Our personal injury lawyer’s plea – don’t forget your rights!

08 July 2020
Personal injury

 

Our personal injury lawyer Steve Hennegan has recently advised an injured party that they had, unfortunately, brought their claim too late. He warns of the pitfalls of such delays

The year 2020 continues to be an extremely challenging one for many thousands of people, and for those who face redundancy those challenges are likely to be greater still.

As those affected go through the formal process, and it is happening to a growing number of people, it is natural that they will look at ways in which they can take action, which they believe they are entitled to do.

For example, they may have suffered an accident in their workplace some years earlier and held back from taking formal action immediately. Understandably they perhaps feared such action would jeopardise their employment or would make matters awkward at work. Unfortunately, though, if they are now trying to claim they may be disappointed as their delay could have cost them dearly. In short, they may be out of time!
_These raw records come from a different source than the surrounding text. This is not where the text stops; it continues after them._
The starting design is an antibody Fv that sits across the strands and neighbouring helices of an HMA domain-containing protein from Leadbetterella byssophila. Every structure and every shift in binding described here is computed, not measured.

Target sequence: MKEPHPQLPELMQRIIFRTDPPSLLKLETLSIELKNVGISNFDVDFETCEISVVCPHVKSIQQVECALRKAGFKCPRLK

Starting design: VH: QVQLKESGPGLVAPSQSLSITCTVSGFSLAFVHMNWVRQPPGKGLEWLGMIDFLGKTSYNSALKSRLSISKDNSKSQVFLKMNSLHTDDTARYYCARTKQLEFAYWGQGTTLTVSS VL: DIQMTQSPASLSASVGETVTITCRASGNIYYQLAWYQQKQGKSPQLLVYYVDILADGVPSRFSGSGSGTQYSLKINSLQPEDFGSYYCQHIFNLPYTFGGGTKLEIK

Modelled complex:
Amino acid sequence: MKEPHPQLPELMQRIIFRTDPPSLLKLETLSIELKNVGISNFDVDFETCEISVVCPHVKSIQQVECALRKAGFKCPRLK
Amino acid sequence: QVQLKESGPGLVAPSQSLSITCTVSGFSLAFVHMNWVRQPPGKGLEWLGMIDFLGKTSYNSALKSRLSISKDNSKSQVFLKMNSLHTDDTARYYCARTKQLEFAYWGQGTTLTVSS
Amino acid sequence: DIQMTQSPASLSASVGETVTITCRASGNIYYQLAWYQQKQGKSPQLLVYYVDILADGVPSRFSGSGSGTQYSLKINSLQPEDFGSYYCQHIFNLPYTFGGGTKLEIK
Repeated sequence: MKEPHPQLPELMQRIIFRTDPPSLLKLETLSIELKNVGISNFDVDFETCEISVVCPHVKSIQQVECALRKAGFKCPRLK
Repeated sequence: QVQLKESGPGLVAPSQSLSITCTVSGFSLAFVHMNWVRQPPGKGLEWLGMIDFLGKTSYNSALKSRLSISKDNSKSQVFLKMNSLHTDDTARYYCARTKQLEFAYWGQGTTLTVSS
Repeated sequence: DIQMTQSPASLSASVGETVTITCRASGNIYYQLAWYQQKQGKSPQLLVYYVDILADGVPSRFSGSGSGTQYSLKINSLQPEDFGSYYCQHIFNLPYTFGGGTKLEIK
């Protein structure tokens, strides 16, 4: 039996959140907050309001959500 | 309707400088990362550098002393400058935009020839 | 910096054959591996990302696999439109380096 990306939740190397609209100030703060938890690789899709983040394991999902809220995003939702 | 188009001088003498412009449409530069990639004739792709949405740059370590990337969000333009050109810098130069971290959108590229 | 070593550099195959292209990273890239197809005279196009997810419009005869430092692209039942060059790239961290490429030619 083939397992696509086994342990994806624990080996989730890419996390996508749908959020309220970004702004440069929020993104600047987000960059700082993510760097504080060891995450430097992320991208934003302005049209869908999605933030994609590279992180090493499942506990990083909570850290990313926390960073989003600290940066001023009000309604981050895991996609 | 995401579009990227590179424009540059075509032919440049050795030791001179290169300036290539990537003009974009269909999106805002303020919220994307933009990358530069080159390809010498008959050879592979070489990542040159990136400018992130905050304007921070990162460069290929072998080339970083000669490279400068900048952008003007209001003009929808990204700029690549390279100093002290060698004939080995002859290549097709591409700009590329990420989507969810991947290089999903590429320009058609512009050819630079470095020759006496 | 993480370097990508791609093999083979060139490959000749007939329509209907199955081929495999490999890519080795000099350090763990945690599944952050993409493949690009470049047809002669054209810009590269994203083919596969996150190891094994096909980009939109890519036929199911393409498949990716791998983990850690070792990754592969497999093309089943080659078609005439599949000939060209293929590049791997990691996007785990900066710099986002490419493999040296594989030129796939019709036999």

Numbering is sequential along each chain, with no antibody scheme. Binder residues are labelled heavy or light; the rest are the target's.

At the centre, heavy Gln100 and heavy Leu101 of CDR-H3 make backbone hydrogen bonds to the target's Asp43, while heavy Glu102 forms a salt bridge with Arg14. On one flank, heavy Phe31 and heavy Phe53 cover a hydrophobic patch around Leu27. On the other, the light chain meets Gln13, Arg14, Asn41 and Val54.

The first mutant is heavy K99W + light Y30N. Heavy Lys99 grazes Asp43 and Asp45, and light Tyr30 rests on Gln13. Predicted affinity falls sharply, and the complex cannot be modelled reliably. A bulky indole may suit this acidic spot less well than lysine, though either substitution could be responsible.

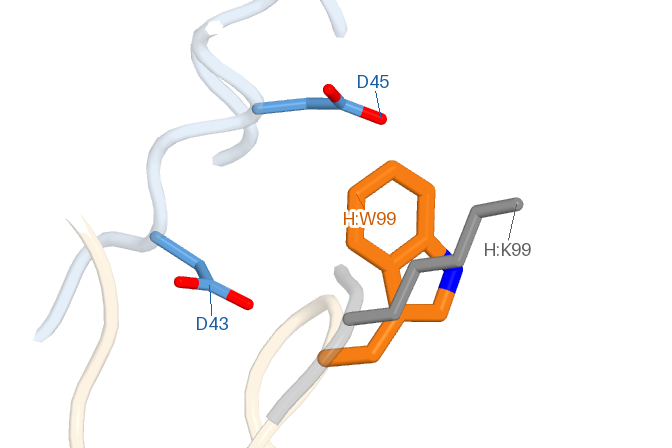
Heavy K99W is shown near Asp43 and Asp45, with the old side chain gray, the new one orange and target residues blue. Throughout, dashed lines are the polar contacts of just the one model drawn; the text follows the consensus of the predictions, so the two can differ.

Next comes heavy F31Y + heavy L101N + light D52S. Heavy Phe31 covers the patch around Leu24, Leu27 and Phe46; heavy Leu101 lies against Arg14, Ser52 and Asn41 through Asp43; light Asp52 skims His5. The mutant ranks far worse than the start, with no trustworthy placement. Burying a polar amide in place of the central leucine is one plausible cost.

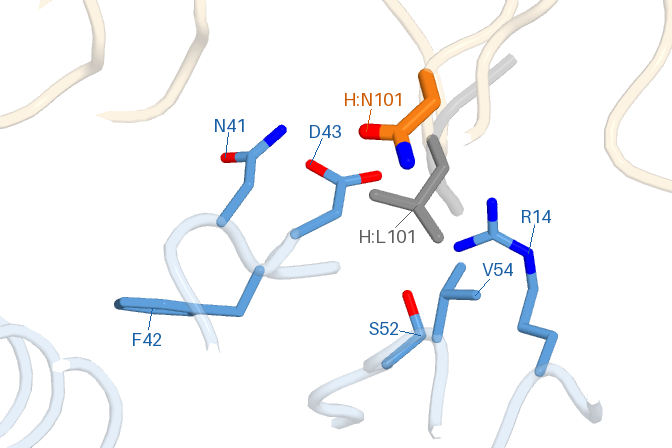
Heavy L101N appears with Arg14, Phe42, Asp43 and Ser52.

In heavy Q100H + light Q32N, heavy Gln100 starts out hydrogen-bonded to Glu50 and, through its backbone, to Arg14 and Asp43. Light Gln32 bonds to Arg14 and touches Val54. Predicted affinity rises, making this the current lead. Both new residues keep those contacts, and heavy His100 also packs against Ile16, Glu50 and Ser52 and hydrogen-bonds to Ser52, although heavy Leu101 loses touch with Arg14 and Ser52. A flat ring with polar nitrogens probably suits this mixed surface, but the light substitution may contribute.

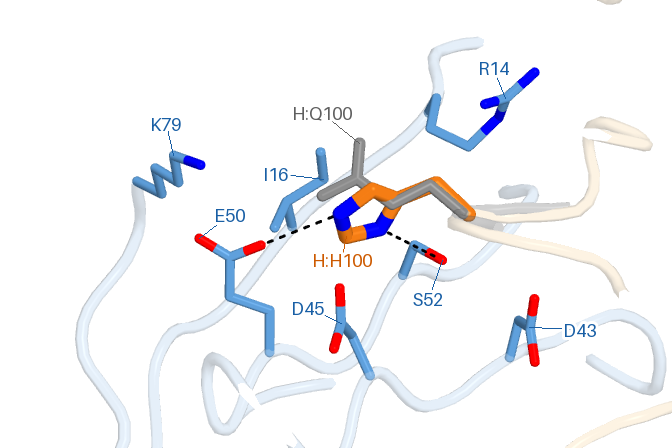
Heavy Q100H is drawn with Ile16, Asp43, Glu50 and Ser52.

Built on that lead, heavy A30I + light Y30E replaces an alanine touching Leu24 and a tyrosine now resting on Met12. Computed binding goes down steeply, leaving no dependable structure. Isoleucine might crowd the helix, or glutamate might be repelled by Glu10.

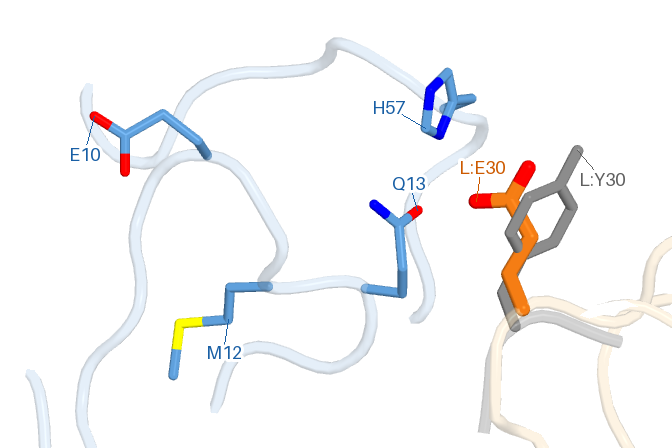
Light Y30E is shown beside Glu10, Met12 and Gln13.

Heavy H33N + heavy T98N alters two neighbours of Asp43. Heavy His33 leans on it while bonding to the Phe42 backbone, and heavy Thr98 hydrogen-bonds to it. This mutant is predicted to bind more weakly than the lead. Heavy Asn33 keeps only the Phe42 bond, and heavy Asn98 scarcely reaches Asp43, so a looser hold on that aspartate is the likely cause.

To explain in more detail, let’s examine the law:

  • The law that applies to this area can be found under section 11 of the Limitation Act 1980. It states that in most cases, the majority of personal injury claims must be brought within three years from the date of injury or act of negligence, which resulted in injury. This is namely the date of the accident.
  • Alongside section 11, is also section 14 of the same Limitation Act 1980, which must be considered. This covers incidents where a person may have been injured or have a condition, illness or injury caused by the negligence of an another – but was not immediately aware of it. Should they then discover that fact for the first time, that ‘discovery date’ can be taken as the first date of action or first date of knowledge. Just as under section 11, they then have three years to pursue a claim.

How section 14 applies

Here's an example of where section 14 may apply could be an industrial disease type incident. The person may have developed a disease or condition having been exposed to work conditions or substance at work many years before. It may only be in retirement that a medical condition, caused by exposure or negligence many years before, then worsens.

Steve comments: “There's a horrible and fatal condition called mesothelioma which is an asbestos-related cancer, caused in most cases by workers having worked in or around asbestos years before.”

As has been widely reported, the condition is caused by, or when, a person inhales asbestos fibres, which then lodge within the membrane that protects the lungs, called the pleura. These asbestos fibres can lie, undetected in the pleura’s cells over a long period of time before turning cancerous. Many years after the exposure the individual develops symptoms such as chest pain, a persistent cough, weight loss and in some cases clubbed or swollen fingertips.

It is only when a person seeks specialist medical advice, that the link to working in or around asbestos is made and it is that date, of the medical discovery, that is deemed as the first date of knowledge. This then provides a further three years to investigate and pursue a possible claim.

However, adds Steve: “Sadly, for many with this condition, they don’t have three years in which to do so, as once diagnosed it’s rarely cured, and treatment is urgently required to help control the symptoms or extend life for as long as possible.”

Consequences of delay

Steve has also noticed how there are people in the above position, or who may have developed noise-induced hearing loss from years ago, who do have their conditions eventually diagnosed – but still leave it more than three years before seeking to take legal action.

“Understandably they have focused on being treated either for their injuries or their condition, and only when it’s too late, have they turned their attention to bringing a claim. They are then advised they are statute barred, or out of time from bringing a claim.

“Whether it’s an accident at work, or you have been recently diagnosed with a condition caused by work conditions either years ago or recently, please, please don’t delay! Seek both legal and medical advice as soon as possible. Delay can sometimes not only compromise your recovery, but also impact upon legal investigations and the ability to bring a successful claim and recover compensation that you or maybe even your family deserve,” he warns.